[Corpora-List] Bootcamp: 'Quantitative Corpus Linguistics withR'--re Louw's endorsement

Linas Vepstas linasvepstas at gmail.com
Sun Aug 17 22:28:43 UTC 2008


2008/8/16 John F. Sowa <sowa at bestweb.net>:
> Wolfgang,
>
> The fact that some approach has been inspired by cognitive theories
> does not disqualify it from being applied to corpora.  And there's
> no reason why you can't mix and match multiple methods of various
> kinds -- logical, analogical, statistical, heuristic, or whatever.
>
>  > A number of responses I have received via the list or in private
>  > suggest that the future will see the integration of corpus
>  > linguistics with cognitive approaches.  I disagree.
>
> I have no idea what you mean by "integration" or why you assume that
> a cognitive approach must be based on introspection:

Hmm. I know what "integration" means, but not "introspection".

Here's a simple example of "integration"; its so simple that
it hasn't been published, but valid anyway:

I have a parser (the link-grammar parser) that I use in an
engineering context (as a stepping stone to something else)
It often produces multiple parses for a given sentence. The
question arises: are some of these "more correct" than others?
Which ones?  To obtain this answer, I compute the mutual
information of word-pairs from a large corpus. I use these
mutual-info scores to rank the quality of different parses,
by assuming (a priori, without experimental support) that the
ones with a higher mutual info are more likely to be correct.
It seems to be quite effective, based on a seat-of-the-pants
evaluation.

Anyway, the above is an example of "integration" -- a merger
of statistical, corpus techniques with a parser built up from
old-fashioned "introspective" parse rules.  Its not
particularly pure, grounded in elegant theory or anything,
but a good engineering hack that works.

The integration, doesn't stop there. I'm trying to use similar
statistical techniques to wed the parser output to word-sense
disambiguation, based on both word-net similarity scores,
*and* on mutual info scores.  Attempt reference resolution
across sentences. And then feed that back to rank parses,
and perhaps even automatically discover  new parse rules.

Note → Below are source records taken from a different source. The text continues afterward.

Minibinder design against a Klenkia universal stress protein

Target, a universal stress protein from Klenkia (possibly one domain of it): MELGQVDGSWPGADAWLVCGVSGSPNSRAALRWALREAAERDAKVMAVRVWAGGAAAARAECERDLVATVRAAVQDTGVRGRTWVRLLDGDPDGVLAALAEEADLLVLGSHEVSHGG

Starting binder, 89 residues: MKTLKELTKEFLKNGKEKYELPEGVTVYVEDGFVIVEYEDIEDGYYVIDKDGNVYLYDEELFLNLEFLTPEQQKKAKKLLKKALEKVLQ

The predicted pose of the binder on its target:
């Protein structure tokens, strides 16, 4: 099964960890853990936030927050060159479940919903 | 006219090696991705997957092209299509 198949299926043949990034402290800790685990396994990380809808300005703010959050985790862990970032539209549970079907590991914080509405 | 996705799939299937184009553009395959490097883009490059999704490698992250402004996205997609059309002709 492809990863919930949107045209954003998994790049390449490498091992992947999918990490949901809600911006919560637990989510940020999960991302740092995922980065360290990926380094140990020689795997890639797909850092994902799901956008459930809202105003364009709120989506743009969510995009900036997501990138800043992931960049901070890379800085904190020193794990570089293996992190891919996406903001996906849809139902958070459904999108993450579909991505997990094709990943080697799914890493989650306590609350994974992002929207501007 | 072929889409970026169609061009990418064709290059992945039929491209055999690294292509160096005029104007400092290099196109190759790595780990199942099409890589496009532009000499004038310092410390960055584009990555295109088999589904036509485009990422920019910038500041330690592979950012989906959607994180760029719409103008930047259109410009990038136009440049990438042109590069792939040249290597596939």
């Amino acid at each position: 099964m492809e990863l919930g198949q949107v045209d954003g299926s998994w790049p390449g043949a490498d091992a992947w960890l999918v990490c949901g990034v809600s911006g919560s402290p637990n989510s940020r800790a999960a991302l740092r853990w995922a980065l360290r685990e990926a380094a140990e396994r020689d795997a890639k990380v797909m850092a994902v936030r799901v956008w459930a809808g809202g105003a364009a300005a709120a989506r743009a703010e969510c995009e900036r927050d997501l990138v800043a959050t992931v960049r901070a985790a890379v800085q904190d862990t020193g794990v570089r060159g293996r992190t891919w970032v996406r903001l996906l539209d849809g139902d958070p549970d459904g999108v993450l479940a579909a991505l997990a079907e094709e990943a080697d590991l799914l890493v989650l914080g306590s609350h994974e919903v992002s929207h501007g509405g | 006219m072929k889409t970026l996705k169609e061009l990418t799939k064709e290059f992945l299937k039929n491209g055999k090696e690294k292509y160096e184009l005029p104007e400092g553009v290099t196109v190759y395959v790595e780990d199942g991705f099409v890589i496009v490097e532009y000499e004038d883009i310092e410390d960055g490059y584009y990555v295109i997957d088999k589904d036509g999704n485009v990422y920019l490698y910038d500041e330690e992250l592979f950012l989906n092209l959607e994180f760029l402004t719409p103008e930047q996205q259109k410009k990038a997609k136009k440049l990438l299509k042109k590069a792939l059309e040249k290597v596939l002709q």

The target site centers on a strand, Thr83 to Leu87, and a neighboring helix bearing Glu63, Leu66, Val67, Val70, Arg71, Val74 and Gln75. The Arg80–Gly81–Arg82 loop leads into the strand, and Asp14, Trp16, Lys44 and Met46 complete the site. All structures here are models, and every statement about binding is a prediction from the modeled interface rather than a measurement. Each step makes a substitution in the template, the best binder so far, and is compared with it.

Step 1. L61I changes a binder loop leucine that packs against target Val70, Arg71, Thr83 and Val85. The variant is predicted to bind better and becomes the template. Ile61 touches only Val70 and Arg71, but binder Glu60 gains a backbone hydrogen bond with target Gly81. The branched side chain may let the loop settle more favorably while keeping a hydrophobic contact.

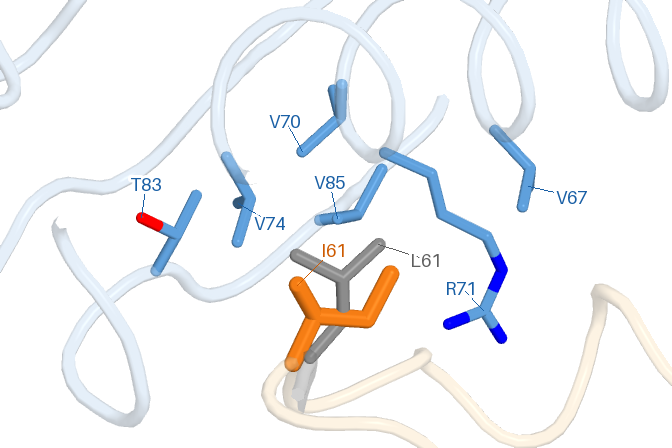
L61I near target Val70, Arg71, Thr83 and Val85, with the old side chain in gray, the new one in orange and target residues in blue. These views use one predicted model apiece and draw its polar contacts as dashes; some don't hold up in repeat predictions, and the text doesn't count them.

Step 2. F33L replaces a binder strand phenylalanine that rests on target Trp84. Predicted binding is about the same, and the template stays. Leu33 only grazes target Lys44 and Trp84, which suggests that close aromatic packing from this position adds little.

Again, its not "elegent" in the classical sense of being a
simple yet encompassing, powerful theory; its instead
a crazy contraption of gears and levers acting every
which way; but its goal is effectiveness, not research
per se.

The question in my mind is this: at what point will linguistics
feel that it has mined out all that can be gotten from basic,
"simple"  approaches (taggers, parsers, statistical
colocations, HMM models, etc.) and start doing research
into combining various different techniques in various ways?
That, for me, is the watershed: when no single technique
is primary, but when the combination of techniques dominates.